Butanol is seen as a next-generation biofuel because of its promise as a direct replacement for gasoline in internal combustion engines. C. tyrobutyricum has been engineered to produce n-butanol by introducing a heterologous aldehyde-alcohol dehydrogenase (AAD) encoded by adhE2. However, butanol biosynthesis in the engineered C. tyrobutyricum strain is limited by the available NADH cofactor pool and the co-production of butyrate. In this study, we further engineered C. tyrobutyricum to express phosphite dehydrogenase (PTDH) for NADH cofactor regeneration and carboxylic acid reductase (CAR) for butyrate reduction to butyraldehyde, which can be further reduced to butanol by AAD. The mutant showed a five-fold increase in butanol yield from glucose when compared to the strain expressing adhE2 alone. The codon-optimized PTDH expressed in C. tyrobutyricum resulted in a high butanol yield of 0.27 g/g glucose in batch fermentation. Interestingly, no acetate nor ethanol was produced in this mutant strain. Expression of a heterologous CAR gene was enhanced by also expressing tRNAs rare to C. tyrobutyricum, resulting in the mutant capable of reducing butyrate to butyraldehyde and butanol.
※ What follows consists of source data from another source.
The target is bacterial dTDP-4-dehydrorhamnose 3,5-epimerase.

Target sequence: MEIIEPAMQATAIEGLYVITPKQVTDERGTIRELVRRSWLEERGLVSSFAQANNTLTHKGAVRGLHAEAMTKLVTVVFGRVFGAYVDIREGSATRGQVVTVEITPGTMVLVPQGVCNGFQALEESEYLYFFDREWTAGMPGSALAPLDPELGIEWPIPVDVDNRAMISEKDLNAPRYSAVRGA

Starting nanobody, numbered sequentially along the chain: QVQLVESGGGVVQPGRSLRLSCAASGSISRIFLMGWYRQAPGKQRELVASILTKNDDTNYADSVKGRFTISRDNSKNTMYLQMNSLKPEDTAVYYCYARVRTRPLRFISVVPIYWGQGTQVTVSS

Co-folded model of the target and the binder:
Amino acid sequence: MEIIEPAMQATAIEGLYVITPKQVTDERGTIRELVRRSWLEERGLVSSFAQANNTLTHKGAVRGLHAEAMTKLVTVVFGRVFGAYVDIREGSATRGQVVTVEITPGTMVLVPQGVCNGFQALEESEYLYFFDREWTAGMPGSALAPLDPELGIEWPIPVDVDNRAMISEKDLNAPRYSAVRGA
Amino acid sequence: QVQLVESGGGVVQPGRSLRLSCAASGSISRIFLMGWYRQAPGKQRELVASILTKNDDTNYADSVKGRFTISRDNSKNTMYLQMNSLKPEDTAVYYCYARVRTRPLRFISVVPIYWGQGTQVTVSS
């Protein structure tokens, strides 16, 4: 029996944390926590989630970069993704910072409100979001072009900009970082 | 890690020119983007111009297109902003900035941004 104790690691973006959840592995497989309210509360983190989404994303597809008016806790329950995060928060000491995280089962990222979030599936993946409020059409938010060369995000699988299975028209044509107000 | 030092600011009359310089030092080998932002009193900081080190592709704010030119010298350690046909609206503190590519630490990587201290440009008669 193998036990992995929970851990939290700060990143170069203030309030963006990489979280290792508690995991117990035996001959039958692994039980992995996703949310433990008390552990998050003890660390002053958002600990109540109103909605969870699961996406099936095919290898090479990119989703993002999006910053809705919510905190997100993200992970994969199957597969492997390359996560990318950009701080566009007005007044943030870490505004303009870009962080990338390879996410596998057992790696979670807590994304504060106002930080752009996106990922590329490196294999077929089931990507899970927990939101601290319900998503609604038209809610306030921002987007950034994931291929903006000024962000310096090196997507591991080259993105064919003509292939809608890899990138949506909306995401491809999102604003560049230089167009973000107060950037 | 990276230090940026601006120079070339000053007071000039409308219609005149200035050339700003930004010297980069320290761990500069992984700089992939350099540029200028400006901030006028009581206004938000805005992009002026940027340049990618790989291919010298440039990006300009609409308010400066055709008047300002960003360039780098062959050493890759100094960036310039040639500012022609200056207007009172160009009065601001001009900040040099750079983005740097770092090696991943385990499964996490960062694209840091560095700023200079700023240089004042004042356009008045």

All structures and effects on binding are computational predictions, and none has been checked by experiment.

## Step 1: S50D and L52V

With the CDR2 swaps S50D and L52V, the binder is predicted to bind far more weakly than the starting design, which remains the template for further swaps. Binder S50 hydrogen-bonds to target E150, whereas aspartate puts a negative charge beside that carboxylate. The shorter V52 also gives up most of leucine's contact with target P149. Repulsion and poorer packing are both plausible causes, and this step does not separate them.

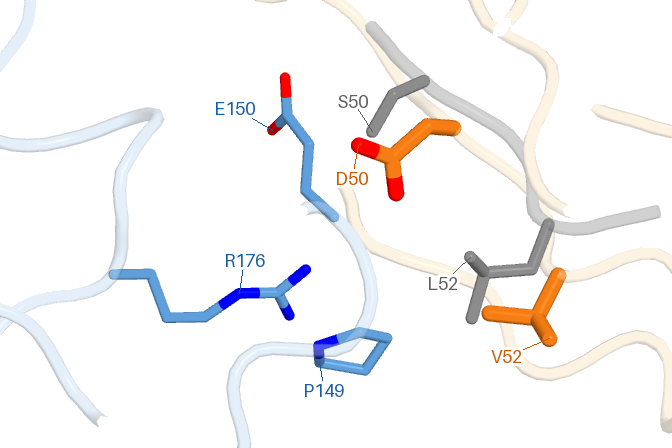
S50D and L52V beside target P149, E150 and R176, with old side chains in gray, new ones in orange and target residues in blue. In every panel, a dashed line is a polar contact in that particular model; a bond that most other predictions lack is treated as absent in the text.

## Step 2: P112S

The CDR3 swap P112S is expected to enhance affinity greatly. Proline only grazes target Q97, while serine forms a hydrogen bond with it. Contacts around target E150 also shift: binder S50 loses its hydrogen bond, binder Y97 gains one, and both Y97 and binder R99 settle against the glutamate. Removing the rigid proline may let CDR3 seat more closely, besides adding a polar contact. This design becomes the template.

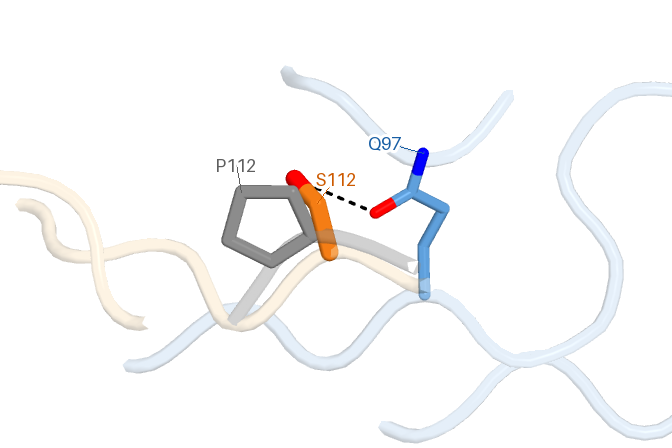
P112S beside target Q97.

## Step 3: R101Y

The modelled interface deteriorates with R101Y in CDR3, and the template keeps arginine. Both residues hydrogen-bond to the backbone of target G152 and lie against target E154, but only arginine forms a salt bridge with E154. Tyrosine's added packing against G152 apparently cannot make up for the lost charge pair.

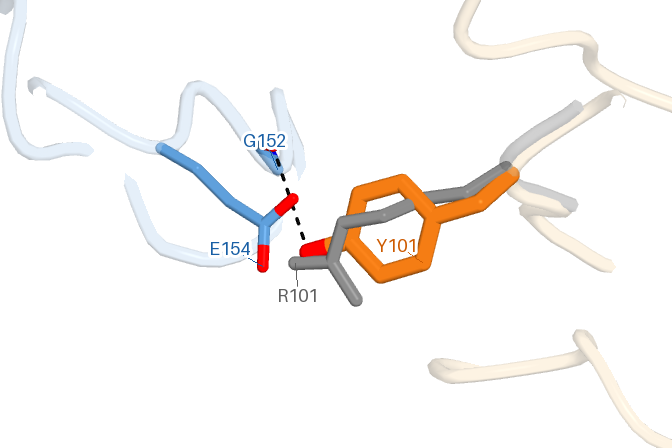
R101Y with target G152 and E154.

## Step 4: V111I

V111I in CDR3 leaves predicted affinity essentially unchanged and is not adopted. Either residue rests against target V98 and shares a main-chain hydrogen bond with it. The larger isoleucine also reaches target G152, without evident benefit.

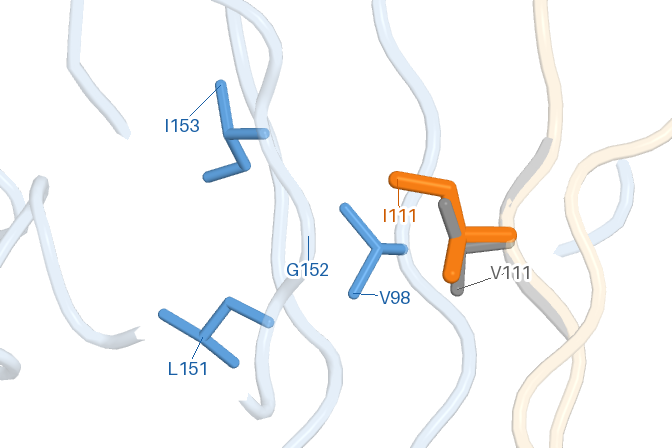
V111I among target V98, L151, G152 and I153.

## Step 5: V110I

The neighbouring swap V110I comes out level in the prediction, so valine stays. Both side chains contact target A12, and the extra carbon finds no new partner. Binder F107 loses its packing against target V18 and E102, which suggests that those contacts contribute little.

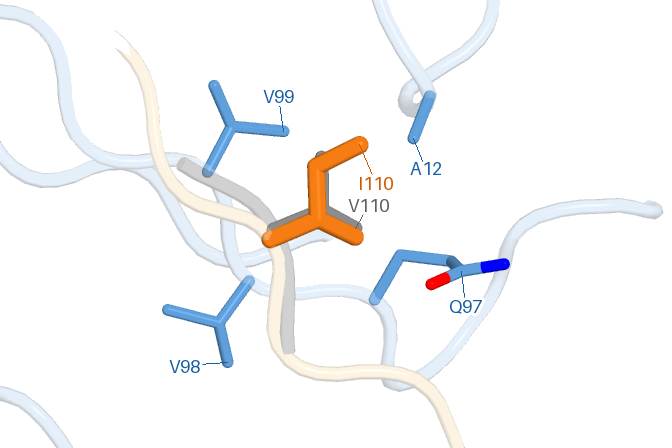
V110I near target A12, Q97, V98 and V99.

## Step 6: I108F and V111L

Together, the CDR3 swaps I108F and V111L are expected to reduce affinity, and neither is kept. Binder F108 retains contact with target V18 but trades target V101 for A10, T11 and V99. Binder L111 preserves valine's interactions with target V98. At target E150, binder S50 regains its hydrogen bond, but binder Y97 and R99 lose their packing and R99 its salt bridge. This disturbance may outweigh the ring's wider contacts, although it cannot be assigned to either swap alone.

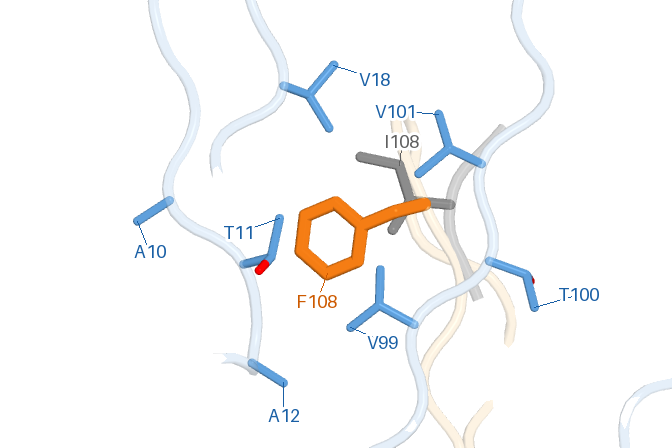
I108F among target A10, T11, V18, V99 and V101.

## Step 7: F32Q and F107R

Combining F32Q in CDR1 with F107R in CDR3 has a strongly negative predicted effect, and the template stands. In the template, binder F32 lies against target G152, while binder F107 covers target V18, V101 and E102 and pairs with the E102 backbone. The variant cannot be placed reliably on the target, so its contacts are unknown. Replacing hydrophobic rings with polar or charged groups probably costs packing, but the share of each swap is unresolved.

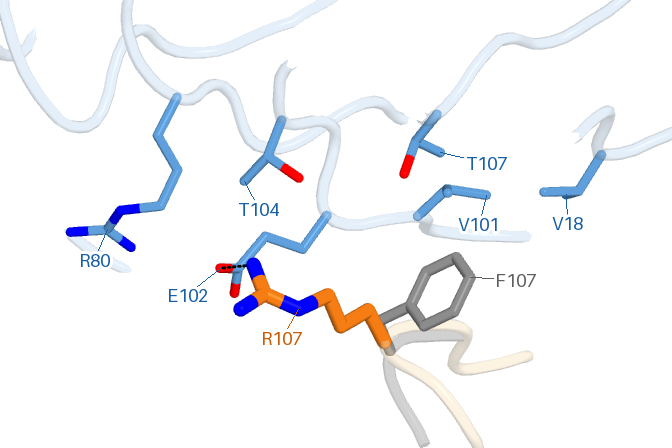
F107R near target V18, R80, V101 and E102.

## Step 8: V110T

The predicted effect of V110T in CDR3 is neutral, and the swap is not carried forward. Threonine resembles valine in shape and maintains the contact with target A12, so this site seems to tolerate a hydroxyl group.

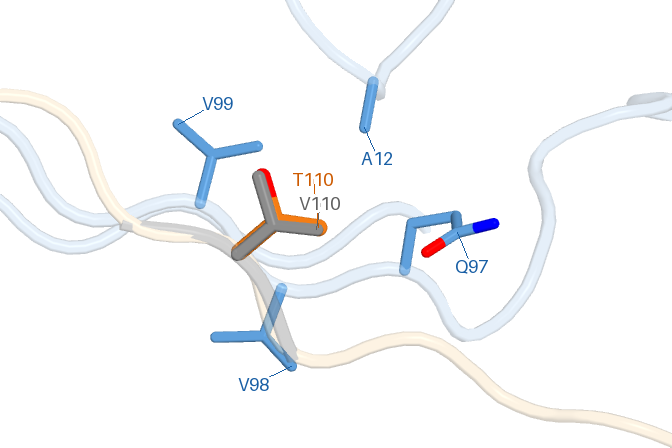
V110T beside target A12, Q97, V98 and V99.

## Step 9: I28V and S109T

The mutant strain also produced more ethanol, which could be attributed to the activity of CAR on acetate, resulting in acetaldehyde that further reduced to ethanol by AAD. With further optimization, the engineered C. tyrobutyricum strain can achieve a high butanol yield of greater than 0.4 g/g glucose with minimal acid by-products (acetate and butyrate).